The UK’s new stance towards China offers clues as to how ‘Global Britain’ might position itself more generally. Many observers believed that post-Brexit UK would pursue a mercantilist foreign policy, always putting profit before principle, especially when dealing with a large market like China. Indeed, this approach seemed likely up until recently and might still characterise the Britain’s relationship with countries like Saudi Arabia. But Beijing’s actions over the past few months, and the increase in US-China tensions, made it impossible for the UK to maintain business as usual with China.

The UK has joined the US, Canada, and Australia in taking a tougher line with China. But this does not necessarily signal a broader pivot away from Europe. Although the EU has been more restrained than the UK on its criticism of Hong Kong, it is also hardening its stance on China. Last year the European Commission labelled China a ‘systemic rival’, and it is developing plans to restrict Chinese investment and make it harder for its companies to compete unfairly on international markets. Moreover, while the UK has rejected a close trade and foreign policy relationship with the EU this does not mean it does not intend to work with the other Europeans anymore.

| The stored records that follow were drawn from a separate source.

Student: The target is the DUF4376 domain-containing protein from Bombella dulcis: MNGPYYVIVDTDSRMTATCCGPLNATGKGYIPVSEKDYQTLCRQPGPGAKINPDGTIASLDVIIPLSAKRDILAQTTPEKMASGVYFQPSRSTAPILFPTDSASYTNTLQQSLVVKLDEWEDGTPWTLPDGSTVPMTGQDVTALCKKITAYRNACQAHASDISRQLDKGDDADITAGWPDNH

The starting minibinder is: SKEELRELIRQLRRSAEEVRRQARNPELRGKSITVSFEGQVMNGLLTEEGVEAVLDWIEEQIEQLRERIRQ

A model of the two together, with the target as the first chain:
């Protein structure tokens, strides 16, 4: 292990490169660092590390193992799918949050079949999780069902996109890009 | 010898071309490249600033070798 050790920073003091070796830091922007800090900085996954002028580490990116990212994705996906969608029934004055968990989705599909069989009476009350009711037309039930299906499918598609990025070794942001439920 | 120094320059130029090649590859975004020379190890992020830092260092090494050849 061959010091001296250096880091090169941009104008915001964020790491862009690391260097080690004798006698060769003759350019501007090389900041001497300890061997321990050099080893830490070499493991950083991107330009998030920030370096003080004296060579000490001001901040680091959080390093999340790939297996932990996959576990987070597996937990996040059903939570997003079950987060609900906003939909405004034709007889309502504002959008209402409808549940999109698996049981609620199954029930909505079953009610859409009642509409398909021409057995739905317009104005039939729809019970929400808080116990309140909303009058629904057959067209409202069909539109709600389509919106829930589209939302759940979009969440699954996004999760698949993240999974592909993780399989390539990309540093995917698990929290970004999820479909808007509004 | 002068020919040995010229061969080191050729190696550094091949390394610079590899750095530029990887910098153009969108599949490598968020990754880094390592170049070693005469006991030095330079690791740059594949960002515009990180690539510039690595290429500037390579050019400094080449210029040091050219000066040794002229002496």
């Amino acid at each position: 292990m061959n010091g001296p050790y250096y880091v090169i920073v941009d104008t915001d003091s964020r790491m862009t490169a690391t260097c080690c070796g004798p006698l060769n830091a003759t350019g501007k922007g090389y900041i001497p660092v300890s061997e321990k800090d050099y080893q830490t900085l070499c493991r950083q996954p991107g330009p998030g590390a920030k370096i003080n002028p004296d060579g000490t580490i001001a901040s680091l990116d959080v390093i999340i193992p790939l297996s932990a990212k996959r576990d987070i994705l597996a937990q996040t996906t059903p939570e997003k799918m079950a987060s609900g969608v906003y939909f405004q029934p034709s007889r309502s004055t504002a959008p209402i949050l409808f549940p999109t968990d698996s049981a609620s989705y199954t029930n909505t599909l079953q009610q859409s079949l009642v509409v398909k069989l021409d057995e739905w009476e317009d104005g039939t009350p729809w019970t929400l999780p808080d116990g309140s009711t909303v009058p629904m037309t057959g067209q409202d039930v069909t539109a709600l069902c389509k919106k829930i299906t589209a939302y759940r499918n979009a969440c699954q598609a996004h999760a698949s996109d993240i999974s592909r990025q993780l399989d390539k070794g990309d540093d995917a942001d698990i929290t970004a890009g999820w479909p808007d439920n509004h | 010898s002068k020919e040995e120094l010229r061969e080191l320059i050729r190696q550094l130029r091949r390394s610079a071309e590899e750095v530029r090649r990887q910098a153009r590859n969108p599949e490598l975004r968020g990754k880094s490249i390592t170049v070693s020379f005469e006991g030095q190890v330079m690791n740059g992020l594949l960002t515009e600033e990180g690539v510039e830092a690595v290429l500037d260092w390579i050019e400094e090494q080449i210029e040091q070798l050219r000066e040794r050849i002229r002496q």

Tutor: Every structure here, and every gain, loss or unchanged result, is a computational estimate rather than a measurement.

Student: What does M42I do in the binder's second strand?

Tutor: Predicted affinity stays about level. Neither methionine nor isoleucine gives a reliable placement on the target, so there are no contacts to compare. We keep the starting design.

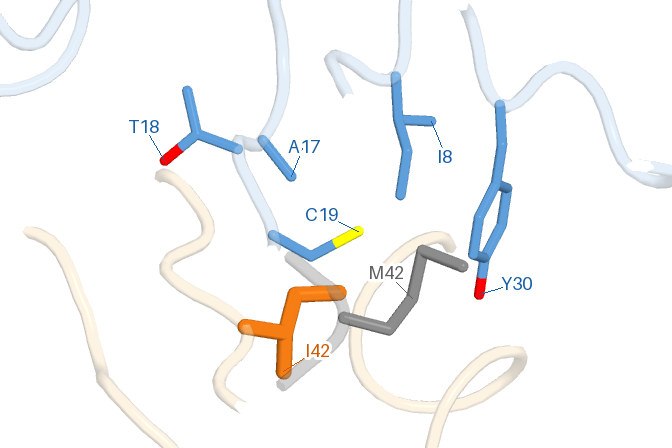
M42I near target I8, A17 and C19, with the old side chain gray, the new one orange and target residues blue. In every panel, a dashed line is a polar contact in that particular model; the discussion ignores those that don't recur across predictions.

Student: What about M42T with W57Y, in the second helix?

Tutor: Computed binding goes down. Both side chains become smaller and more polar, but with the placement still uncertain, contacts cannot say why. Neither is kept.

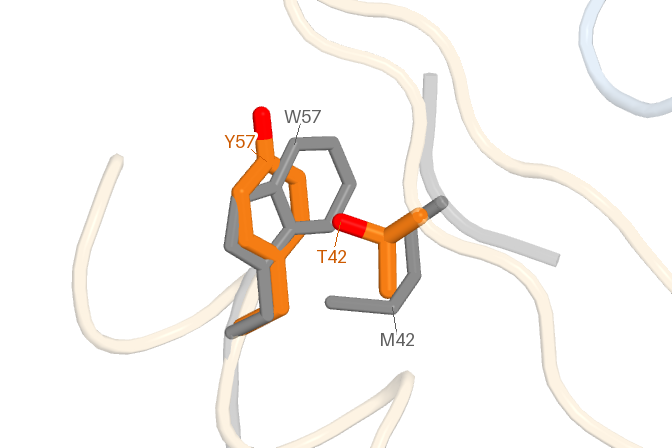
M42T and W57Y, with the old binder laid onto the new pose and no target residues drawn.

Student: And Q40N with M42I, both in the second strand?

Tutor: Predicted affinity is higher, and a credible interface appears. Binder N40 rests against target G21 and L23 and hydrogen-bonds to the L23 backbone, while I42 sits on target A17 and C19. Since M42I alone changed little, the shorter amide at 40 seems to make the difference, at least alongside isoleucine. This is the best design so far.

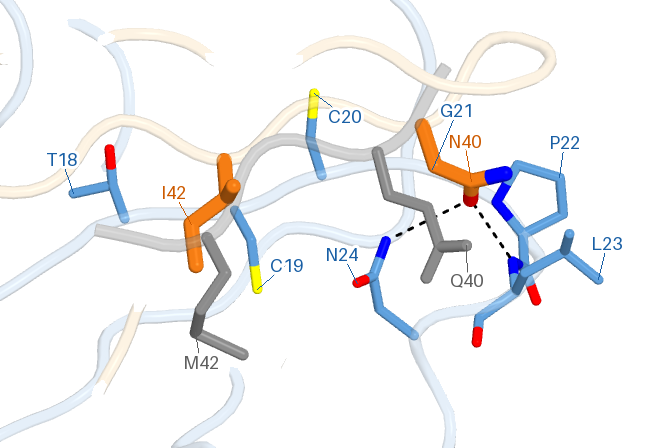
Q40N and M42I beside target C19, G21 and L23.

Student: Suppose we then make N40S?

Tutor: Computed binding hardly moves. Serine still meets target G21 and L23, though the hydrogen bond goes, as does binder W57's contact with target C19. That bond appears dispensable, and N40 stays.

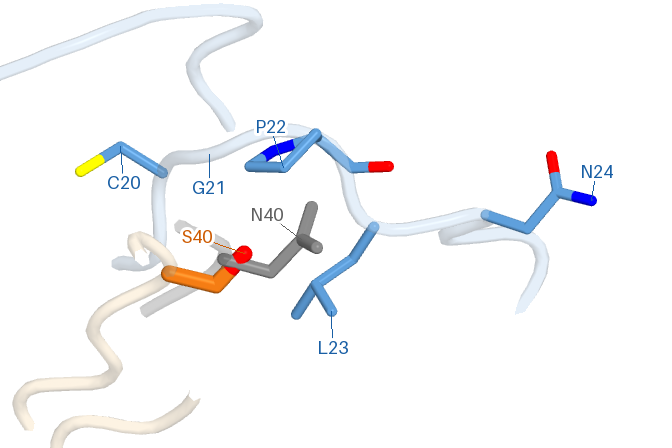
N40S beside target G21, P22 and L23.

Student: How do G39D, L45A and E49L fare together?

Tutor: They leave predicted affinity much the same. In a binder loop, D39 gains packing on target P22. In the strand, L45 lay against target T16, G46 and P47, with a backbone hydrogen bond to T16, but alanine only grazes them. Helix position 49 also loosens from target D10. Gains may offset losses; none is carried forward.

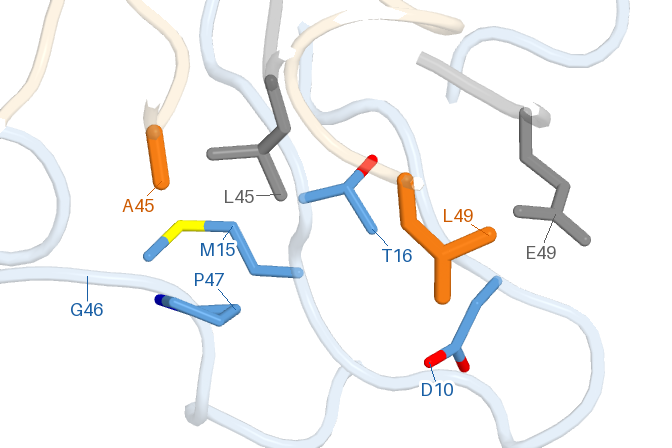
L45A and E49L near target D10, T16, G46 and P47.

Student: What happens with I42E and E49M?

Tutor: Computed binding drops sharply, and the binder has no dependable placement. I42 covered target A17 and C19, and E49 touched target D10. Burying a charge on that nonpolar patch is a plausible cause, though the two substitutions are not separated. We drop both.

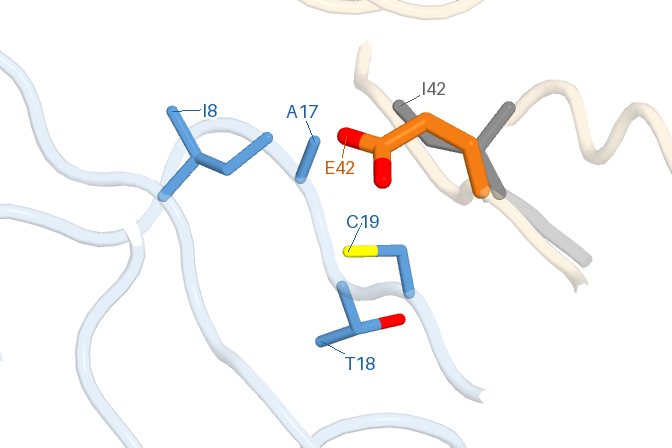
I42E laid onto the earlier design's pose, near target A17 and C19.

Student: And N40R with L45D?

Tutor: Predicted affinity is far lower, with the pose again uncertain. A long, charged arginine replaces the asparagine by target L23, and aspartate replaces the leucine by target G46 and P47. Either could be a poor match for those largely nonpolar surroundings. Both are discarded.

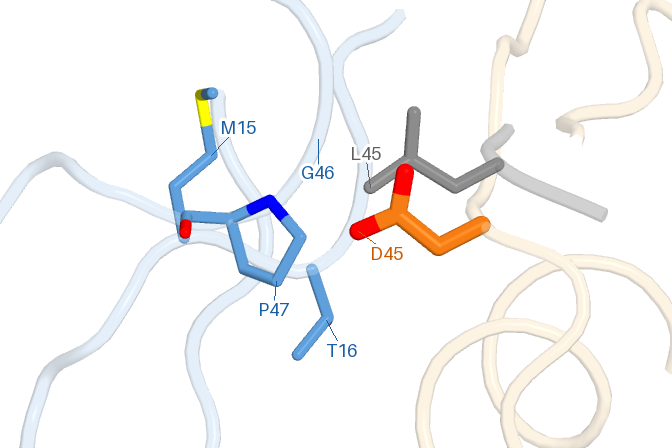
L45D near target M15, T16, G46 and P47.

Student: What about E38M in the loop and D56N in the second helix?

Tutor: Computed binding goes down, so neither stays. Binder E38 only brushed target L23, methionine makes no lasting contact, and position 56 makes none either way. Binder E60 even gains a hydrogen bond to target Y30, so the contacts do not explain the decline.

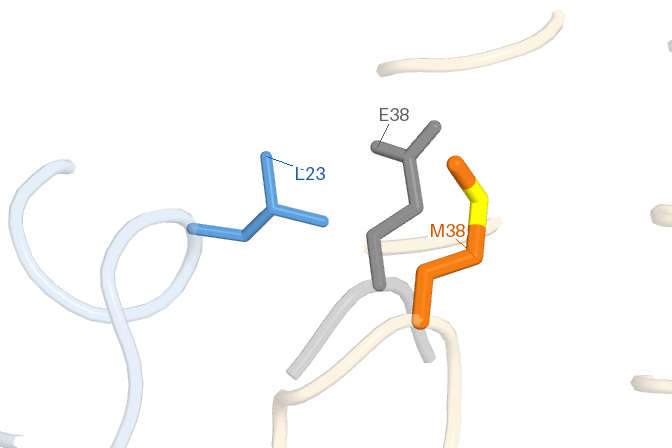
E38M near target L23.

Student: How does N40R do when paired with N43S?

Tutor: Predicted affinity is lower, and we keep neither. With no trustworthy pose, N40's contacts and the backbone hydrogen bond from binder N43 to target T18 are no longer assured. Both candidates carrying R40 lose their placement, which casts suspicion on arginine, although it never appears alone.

The UK’s lack of interest in institutionalised foreign policy cooperation with Brussels reflects scepticism towards the EU’s structures rather than a desire to detach from Europe altogether. The UK hopes to continue to cooperate with member-states on an ad hoc basis, such as the E3 group with France and Germany, or a new European Security Council. It is worth noting that there are many issues on which the UK and the US are not aligned: London still supports the 2015 Iran nuclear deal, and it does not agree with Trump on climate change or on inviting Russia back to the G7.

Rather than choosing between alignment with the US or Europe, ‘Global Britain’ wants to cast itself as a diplomatic broker and bridge builder. The government has put forward the idea of setting up a ‘D10’, a group of democracies, made up of the G7 countries, plus Australia, South Korea and India. The group would be focused on finding alternative suppliers of 5G to Huawei, and reducing reliance on China for supplies of critical goods.

Whether Brexit-Britain can play such a bridge-building role remains to be seen. Nothing prevented the UK from doing so as a member of the EU. Had the UK stayed in the EU, it would have been able to exert a greater influence on the Union’s stance towards China, particularly on devising a tougher response to Beijing’s actions in Hong Kong. It may also have had greater protection inside the EU from any Chinese retaliation.

Nevertheless, the UK’s allies should constructively engage with its ideas as and when they become more concrete. Creating a forum that seeks to foster cooperation on new technologies between the world’s largest and most powerful democracies would be a good idea in an uncertain post-COVID world.

Luigi Scazzieri is research fellow at the CER.